Pepe hizo al felón una intempestiva visita nocturna a su casa y le exigió explicaciones, sin argumentos literarios, sino poniéndole el puño bajo la nariz. El colega no estaba para lances boxísticos (como sí lo estoy yo –advierto- que fui campeón universitario de peso welter), y acordaron la paz mediante un pago más bien simbólico (creo que fueron (creo que fueron treinta mil pesos de la época). Mal negocio, porque la mitad de ese dinero se fue en libaciones propedéuticas en el cobijo de López Velarde.
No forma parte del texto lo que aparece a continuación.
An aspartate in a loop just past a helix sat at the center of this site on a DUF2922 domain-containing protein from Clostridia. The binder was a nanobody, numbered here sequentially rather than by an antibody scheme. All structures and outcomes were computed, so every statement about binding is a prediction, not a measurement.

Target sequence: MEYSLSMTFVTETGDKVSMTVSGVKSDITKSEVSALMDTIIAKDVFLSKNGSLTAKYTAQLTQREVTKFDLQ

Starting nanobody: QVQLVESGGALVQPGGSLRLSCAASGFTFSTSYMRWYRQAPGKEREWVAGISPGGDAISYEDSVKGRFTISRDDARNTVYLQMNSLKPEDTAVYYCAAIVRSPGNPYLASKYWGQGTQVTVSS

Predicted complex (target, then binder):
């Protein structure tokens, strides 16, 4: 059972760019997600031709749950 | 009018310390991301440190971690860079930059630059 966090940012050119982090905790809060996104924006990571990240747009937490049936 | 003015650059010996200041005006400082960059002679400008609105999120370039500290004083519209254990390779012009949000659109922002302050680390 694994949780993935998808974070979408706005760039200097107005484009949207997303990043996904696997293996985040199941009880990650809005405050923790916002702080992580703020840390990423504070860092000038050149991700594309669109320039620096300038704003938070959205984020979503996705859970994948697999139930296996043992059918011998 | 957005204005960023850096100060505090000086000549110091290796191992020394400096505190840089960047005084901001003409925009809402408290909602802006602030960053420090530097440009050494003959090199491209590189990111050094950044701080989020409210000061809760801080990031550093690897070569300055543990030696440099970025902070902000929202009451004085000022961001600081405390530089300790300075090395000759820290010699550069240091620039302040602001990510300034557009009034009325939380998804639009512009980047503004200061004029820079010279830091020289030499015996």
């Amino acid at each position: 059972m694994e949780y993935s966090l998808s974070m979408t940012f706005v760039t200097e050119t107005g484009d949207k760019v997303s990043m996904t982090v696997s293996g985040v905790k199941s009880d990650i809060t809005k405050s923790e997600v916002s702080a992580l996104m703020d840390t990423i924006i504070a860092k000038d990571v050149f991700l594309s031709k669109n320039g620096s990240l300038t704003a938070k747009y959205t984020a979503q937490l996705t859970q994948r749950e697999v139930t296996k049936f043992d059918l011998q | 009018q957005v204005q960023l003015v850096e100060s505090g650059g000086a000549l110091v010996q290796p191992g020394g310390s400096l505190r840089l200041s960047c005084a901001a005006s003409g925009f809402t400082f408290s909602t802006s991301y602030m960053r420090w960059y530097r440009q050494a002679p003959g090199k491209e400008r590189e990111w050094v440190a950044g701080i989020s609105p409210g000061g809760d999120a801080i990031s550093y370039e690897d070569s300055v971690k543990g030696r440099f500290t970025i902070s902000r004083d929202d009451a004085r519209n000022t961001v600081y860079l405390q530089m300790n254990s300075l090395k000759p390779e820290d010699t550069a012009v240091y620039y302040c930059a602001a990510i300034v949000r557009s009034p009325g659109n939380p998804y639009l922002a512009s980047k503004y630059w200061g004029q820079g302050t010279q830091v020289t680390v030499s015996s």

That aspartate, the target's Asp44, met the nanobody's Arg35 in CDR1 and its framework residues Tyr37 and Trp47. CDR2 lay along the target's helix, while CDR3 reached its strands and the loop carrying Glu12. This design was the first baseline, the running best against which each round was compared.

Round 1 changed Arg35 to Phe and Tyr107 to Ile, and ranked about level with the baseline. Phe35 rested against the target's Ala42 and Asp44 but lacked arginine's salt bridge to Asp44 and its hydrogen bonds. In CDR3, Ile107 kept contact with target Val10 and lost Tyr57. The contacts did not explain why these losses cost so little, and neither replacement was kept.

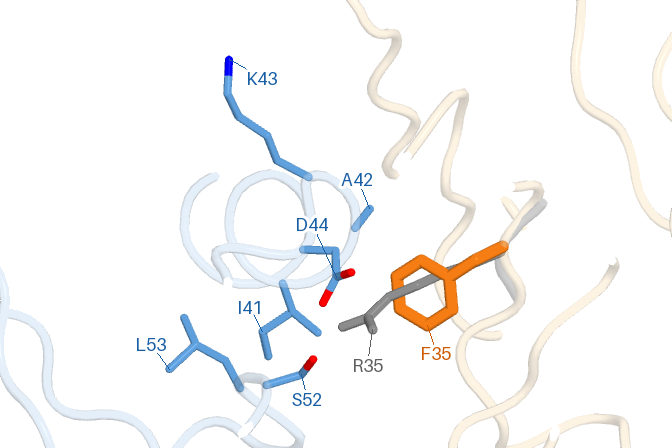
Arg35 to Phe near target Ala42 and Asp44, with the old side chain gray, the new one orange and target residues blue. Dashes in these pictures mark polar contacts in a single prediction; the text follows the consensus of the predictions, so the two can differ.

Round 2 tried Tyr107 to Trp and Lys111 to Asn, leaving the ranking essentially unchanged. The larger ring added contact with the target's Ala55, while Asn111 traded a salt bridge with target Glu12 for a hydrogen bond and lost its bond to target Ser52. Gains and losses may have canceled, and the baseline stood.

Hace una semana, publiqué mi crónica Escribir en Dictadura, donde cuento las peripecias que sufrimos durante los años de la dictadura militar-empresarial, aludiendo en ella a escritores ilustres, bien acomodados, defensores acérrimos del neoliberalismo a ultranza, como son Mario Vargas Llosa y Jorge Edwards, a quienes jamás he denostado como artífices de la palabra, sino como individuos que optaron por ser fieles a su clase social y que han gozado, y lo siguen haciendo, del beneplácito de medios de difusión vedados al resto de los escribas, máxime si son izquierdistas militantes o rojillos de sospecha.
Pues bien, un colega de escritura, quizá periodista, calificó el texto de «infame», sin referirse al contenido, sin esgrimir argumento alguno ni refutar algún juicio específico. El hombre es controvertido en el ambiente, sobre todo –dicen- por su indefinición ideológica. Pero esto no es lo sustancial en un escritor, sino su literatura, su capacidad de crear a partir del lenguaje. Sinceramente, lo que he leído del señor de marras me parece tan precario como pretencioso, en busca de efectos publicitarios y mediáticos que poco o nada tienen que ver con un oficio de constante aprendizaje, en aras de la humildad, por otra parte, atributo del genio...
Como si fuese un colofón de su impotencia lingüística, profirió en FB una burda ironía elíptica que es inaceptable, porque alude a un pueblo honorable que ha regalado al mundo tan enormes escritores como Rosalía de Castro, Ramón del Valle-Inclán y Manuel Rivas.
Como yo le escribiera, hace años, al hijo de calabrés (italiano) Pedro Carcuro: «Haces mal, Pedro, en mofarte de los gallegos, siendo tú hijo de un modesto inmigrante calabrés. Debes saber que los italianos peninsulares, con ese prurito xenófobo de dudoso humor, se burlan de los calabreses, supuestamente por brutos y zafios».
Pero, bueno, también Dante Alighieri era italiano; florentino, a mayor abundamiento. No le exijamos a ninguna estirpe la perfecta selección de los genes.